Biography and Psychology I: Biography and its Place in the History of Psychology and Psychiatry
Biography has often been dismissed within academic circles, regarded as an unsophisticated approach to history. However, a recent one-day symposium at the UCL Centre for the History of Medicine begged to differ, and highlighted the importance of the topic in a field attempting to understand and explore the human mind. Indeed, biography can help us investigate the methods of these human sciences themselves, as Professor Daniel Todes indicated in a paper on the well-known experiments of Ivan Pavlov. For Todes, we cannot fully appreciate Pavlov’s methods in insolation from the man himself for, as Pavlov declared: “That which I see in dogs I immediately transfer to myself.”
More questions were raised by the day than answered.

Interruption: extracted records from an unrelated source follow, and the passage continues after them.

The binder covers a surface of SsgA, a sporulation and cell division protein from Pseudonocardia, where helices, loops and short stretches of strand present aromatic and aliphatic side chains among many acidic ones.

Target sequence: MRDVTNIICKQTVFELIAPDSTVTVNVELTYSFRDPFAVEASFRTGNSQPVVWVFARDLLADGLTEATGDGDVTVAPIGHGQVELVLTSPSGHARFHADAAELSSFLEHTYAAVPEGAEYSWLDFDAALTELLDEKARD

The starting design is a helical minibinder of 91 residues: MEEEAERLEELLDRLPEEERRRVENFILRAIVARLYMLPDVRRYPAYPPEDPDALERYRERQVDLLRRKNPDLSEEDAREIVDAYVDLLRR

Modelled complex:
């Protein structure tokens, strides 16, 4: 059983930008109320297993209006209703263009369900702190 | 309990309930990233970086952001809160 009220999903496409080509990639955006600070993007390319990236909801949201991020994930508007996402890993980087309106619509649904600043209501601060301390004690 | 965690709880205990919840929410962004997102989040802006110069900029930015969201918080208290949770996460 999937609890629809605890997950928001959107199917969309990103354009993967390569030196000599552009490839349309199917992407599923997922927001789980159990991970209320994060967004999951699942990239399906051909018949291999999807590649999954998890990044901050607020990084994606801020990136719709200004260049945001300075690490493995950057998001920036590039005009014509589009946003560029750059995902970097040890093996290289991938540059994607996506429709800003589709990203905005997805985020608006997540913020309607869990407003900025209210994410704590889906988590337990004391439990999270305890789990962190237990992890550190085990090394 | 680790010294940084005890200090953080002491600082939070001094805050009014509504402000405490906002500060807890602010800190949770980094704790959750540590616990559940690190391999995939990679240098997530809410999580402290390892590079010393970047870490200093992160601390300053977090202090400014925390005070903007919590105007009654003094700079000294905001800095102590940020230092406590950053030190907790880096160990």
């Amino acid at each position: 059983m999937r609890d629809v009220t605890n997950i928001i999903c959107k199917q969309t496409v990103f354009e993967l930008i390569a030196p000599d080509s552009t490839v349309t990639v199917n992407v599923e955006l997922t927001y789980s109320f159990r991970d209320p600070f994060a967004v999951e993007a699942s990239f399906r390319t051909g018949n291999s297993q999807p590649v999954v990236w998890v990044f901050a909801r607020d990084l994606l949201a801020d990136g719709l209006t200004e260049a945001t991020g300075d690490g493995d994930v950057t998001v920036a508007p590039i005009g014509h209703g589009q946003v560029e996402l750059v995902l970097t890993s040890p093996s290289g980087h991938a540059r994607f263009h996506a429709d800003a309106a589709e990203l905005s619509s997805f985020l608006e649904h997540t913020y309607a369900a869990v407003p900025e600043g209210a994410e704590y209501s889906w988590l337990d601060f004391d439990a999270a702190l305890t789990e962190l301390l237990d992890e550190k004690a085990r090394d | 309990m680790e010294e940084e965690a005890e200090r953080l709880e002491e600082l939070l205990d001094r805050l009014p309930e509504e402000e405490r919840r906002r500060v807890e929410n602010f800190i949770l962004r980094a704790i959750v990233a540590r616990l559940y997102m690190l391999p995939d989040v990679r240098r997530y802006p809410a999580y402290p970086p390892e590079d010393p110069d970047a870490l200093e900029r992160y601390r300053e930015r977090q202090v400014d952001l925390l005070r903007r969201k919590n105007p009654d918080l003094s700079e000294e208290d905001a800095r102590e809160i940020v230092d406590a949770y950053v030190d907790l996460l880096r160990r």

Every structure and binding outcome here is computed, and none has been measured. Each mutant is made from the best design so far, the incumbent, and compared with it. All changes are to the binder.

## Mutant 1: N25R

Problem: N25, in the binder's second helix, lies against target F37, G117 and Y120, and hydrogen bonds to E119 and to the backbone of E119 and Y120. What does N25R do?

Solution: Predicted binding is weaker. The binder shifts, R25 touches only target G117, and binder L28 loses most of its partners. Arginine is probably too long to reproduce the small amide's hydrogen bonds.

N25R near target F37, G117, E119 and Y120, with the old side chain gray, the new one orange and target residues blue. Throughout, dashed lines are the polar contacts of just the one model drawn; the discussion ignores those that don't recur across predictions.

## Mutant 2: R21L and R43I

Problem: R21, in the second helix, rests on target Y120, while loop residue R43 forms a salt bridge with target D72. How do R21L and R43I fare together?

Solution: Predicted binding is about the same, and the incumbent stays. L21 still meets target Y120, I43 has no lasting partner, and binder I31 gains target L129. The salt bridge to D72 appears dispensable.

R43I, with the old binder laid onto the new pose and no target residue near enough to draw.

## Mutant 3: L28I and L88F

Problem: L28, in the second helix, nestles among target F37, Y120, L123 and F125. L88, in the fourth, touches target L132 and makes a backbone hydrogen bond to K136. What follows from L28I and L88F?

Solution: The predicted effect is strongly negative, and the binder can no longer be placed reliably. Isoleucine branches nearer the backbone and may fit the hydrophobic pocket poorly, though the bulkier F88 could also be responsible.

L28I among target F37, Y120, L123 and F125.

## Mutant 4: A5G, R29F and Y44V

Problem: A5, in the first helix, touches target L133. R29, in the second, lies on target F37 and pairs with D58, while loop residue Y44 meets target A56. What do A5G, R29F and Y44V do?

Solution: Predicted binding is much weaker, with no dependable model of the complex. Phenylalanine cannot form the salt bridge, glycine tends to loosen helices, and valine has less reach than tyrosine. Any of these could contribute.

According to Dr Mathew Thomson, this is not an issue, but rather an important element of the biographical approach. Thomson suggested that biography is a way to challenge the very idea of a firm answer, and indicate the complexities of any historical topic. By way of example, he explored the volume of biographical essays on psychoanalyst David Eder, published after Eder’s death by a variety of contributors. What strikes Thomson is the sheer lack of biographical coherence in these essays, for, naturally, Eder meant very different things to different people. Moreover, for many of these contributors, psychoanalysis was not simply a method used by the analyst. Instead, it became regarded as something expressed in the personality and presence of the analyst himself, making biography vital to understanding its very nature.
One problem with biography, Dr Peter Hegarty suggested, is the struggle a writer has with determining what is appropriate: how should we write about other people’s lives? Such a question is many-sided, for it affects both the historian and his or her subject. Two papers approached this directly, exploring the use of biographical information in case histories, in the late nineteenth-century asylum in England and two early twentieth-century institutions for juvenile delinquency in Romania. Both indicated the way certain aspects of an individual’s history might be especially highlighted by researchers (in both history and psychiatry) in order to draw a particular conclusion. Yet, as this fascinating day constantly impressed on all who attended, many different conclusions might indeed be possible, and a psychiatric record only gives us one tiny facet of the very varied lives and experiences of individuals.